● **AIM OF THE EXERCISE**
Lines from the start of the data through the line containing "Predicted complex (target, then" must be given again exactly. Leave the others out.

● **DATA SHOWN**
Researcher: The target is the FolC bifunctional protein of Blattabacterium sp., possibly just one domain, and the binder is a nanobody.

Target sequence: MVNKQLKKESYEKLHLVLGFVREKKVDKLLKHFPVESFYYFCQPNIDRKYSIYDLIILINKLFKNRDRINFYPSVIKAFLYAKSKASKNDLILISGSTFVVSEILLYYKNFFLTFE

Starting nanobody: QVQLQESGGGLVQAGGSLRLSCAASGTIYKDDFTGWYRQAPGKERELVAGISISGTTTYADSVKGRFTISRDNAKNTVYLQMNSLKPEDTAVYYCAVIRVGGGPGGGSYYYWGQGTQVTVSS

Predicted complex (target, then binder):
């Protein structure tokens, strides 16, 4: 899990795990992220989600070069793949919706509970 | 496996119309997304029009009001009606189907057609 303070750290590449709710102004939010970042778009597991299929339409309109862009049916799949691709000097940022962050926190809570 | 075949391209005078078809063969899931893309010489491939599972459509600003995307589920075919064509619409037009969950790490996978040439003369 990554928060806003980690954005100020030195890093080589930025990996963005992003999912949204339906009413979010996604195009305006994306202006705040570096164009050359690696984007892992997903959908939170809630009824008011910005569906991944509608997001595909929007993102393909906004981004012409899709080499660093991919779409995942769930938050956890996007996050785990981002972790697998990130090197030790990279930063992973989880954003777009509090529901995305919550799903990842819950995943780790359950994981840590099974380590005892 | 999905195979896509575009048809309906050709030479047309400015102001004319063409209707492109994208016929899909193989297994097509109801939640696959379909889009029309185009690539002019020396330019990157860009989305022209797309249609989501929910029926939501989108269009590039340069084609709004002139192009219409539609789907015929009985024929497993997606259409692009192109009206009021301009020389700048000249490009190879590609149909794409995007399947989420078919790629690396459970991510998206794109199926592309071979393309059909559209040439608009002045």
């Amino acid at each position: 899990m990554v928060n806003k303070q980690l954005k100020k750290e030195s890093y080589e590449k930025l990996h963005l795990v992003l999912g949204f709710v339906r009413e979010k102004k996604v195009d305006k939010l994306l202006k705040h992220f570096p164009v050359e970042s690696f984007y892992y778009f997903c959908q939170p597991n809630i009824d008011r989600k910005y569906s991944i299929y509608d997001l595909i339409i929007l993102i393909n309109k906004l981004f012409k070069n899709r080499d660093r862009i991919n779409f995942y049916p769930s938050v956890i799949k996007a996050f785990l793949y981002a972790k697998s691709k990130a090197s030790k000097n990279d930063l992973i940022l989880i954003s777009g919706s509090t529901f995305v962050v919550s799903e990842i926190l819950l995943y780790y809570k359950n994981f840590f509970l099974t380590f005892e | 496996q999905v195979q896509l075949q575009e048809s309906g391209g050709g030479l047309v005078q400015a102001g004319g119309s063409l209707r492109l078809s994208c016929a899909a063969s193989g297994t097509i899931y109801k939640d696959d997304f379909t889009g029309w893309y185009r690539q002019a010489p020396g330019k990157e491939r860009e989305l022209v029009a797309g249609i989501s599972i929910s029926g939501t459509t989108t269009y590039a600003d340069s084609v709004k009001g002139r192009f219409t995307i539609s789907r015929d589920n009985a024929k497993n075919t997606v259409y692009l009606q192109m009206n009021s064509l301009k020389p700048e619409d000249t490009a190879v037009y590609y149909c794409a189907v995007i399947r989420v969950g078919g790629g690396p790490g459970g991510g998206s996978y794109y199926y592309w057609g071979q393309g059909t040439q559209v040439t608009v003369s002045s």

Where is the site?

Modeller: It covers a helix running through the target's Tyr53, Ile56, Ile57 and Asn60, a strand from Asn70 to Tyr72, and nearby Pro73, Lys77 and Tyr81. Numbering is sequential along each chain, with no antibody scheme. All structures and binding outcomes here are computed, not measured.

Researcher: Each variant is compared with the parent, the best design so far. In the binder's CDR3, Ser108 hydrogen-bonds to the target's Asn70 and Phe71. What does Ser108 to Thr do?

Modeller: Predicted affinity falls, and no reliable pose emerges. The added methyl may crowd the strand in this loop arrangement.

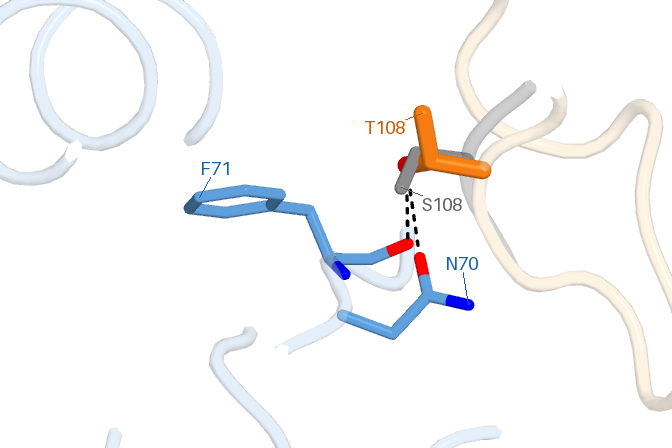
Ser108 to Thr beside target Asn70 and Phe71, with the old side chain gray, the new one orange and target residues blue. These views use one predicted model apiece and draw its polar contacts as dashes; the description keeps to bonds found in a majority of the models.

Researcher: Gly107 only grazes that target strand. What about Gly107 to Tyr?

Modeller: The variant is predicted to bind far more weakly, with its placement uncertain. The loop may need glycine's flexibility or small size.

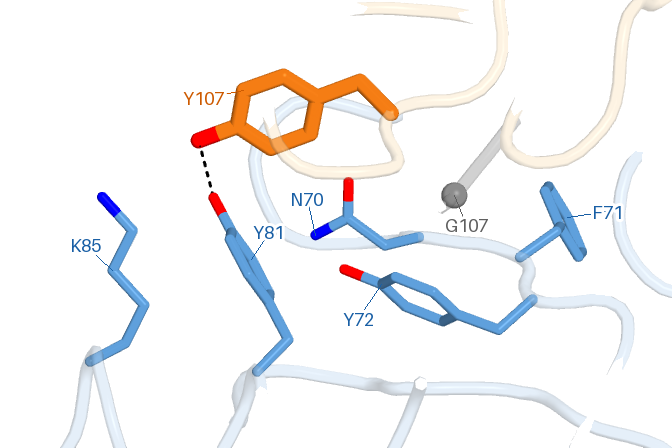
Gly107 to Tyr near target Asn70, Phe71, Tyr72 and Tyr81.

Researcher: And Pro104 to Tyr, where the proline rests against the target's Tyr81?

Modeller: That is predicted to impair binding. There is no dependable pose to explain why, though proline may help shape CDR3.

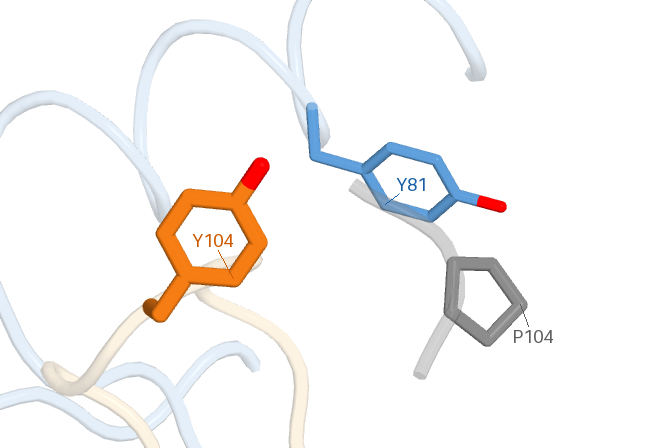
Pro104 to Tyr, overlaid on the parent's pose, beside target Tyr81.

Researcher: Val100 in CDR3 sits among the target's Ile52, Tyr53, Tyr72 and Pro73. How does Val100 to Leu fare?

● **TASK SOLUTION**
Researcher: The target is the FolC bifunctional protein of Blattabacterium sp., possibly just one domain, and the binder is a nanobody.

Target sequence: MVNKQLKKESYEKLHLVLGFVREKKVDKLLKHFPVESFYYFCQPNIDRKYSIYDLIILINKLFKNRDRINFYPSVIKAFLYAKSKASKNDLILISGSTFVVSEILLYYKNFFLTFE

Starting nanobody: QVQLQESGGGLVQAGGSLRLSCAASGTIYKDDFTGWYRQAPGKERELVAGISISGTTTYADSVKGRFTISRDNAKNTVYLQMNSLKPEDTAVYYCAVIRVGGGPGGGSYYYWGQGTQVTVSS

Predicted complex (target, then binder):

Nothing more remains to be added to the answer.